The place was crowded, businesspeople perched over plates of tandoori chicken, housewives gossiping over delicate cups of Darjeeling tea and coffee, waiter
s in a flurry, voices riding up and down the scale. Kyra was sitting at a table near the front window, her back to him, her hair massed over the crown of her head like pale white feathers. A Perrier stood on the table before her, a flap of nan bread, a crystal dish of lime pickle and mango chutney. She was bent over a sheaf of papers, working.
“What kept you?” she said as he slid into the chair across from her. “Any problems?”
“No,” he murmured, trying to catch the waiter’s attention. “I just had to drive slow, that’s all—you know, till it’s broken in.”
“You did get the price we agreed on? They didn’t try anything cute at the last minute—?” She looked up from her papers, fixing him with an intent stare. A band of sunlight cut across her face, driving the color from her eyes till they were nearly translucent.
He shook his head. “No surprises. Everything’s okay.”
“Well, where is it? Can I see it?” She glanced at her watch. “I have to run at one-thirty. I’m closing that place in Arroyo Blanco—on Dolorosa?—and then, since I’ll be so close, I want to stop in and see that there’re no screwups with the fence company ...”

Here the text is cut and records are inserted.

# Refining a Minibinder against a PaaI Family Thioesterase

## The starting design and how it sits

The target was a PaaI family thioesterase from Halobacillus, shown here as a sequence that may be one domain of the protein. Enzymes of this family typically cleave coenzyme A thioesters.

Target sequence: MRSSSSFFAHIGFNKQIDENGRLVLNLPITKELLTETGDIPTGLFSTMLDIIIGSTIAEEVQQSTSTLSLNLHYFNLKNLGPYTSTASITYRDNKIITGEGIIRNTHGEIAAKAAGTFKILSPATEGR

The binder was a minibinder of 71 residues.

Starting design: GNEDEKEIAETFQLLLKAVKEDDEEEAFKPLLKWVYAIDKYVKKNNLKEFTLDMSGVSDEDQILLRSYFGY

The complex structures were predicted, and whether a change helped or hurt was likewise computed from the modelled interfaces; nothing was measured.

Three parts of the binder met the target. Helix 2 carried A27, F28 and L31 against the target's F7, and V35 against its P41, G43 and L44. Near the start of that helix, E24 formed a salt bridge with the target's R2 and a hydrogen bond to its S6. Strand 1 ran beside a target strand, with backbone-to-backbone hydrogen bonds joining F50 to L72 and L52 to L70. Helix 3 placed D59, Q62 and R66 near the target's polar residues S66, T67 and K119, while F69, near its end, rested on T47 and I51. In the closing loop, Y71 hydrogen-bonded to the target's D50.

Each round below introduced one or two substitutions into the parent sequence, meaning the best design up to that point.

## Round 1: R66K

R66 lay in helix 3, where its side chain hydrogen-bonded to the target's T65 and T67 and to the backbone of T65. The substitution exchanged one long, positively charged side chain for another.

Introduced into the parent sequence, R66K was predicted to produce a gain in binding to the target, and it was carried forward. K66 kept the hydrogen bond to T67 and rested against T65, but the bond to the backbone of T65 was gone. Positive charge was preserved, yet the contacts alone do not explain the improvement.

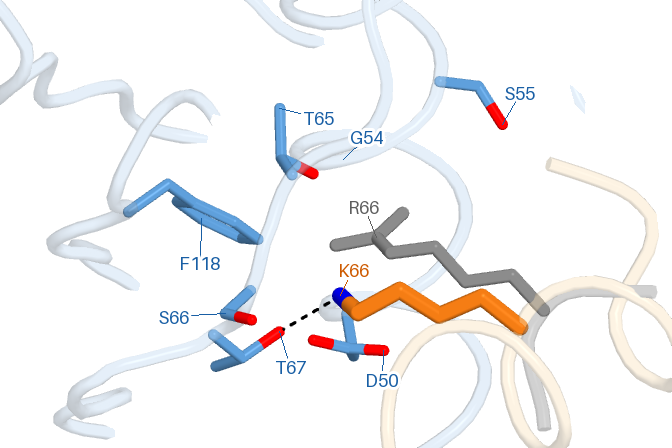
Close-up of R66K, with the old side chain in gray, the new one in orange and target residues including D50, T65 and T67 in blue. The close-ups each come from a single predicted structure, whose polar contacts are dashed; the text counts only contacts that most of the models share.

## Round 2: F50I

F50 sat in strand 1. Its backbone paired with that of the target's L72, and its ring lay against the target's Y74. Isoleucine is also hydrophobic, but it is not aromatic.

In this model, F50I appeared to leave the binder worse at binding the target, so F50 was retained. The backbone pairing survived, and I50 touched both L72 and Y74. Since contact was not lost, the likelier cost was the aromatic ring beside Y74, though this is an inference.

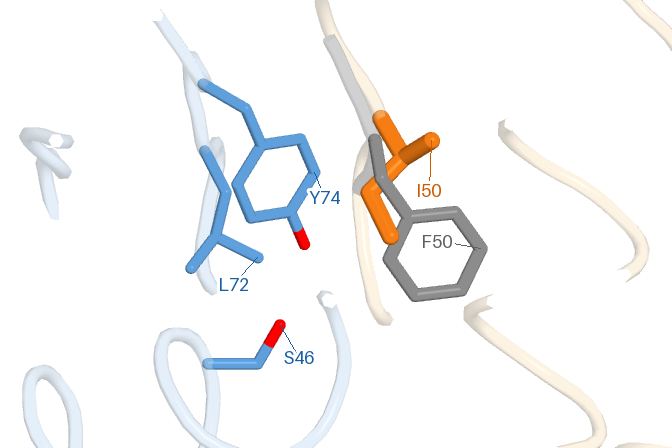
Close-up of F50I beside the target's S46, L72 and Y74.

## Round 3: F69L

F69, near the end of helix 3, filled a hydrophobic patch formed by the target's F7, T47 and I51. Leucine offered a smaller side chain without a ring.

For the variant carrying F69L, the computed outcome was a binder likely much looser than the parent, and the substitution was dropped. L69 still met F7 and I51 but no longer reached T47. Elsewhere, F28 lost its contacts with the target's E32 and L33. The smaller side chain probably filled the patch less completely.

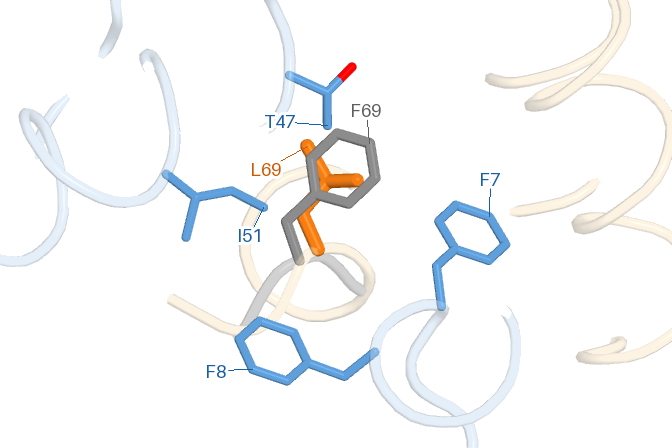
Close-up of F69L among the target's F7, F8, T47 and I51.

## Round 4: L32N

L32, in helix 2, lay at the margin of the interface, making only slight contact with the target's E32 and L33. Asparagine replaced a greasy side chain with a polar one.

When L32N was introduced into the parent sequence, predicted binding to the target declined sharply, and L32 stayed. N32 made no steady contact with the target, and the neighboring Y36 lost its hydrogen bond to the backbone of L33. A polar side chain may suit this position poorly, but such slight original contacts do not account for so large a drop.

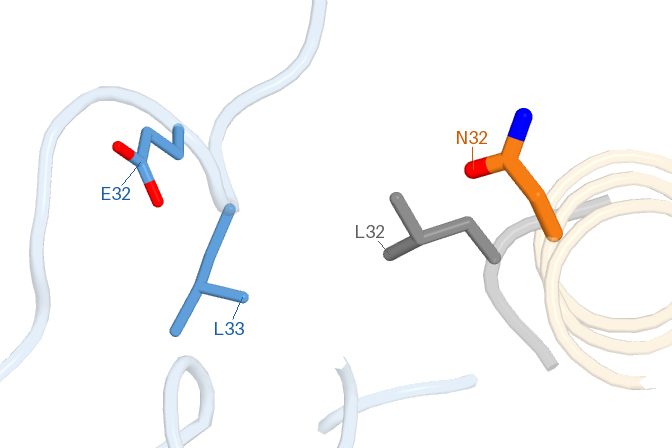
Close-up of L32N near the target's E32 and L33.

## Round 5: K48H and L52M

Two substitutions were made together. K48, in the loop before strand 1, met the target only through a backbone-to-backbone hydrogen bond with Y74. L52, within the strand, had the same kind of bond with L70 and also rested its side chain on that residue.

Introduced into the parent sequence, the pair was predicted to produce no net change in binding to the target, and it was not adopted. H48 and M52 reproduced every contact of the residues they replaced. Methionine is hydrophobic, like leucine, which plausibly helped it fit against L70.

They’d got a variance from the Arroyo Blanco Zoning Committee on the fence height in their backyard, as a direct result of what had befallen poor Sacheverell, and they were adding two feet to the chain-link fence. Kyra hadn’t let Osbert out of her sight since the attack, insisting on walking him herself before and after work, and the cat had been strictly confined to the house. Once the fence was completed, things could go back to normal. Or so they hoped.
“I left the car out back,” he said, “with the parking attendant.” He shrugged his shoulders. “Maybe after lunch, if you still ...” He trailed off. What he wanted to tell her was how angry he was, how he hadn’t wanted a new car—the old one barely had twenty thousand miles on it—how he felt depressed, disheartened, as if his luck had turned bad and he was sinking into an imperceptible hole that deepened centimeter by centimeter each hour of each day. There’d been a moment there, handing over the keys to the young Latino, when he felt a deep shameful stab of racist resentment—did they all have to be Mexican? —that went against everything he’d believed in all his life. He wanted to tell her about that, that above all else, but he couldn’t.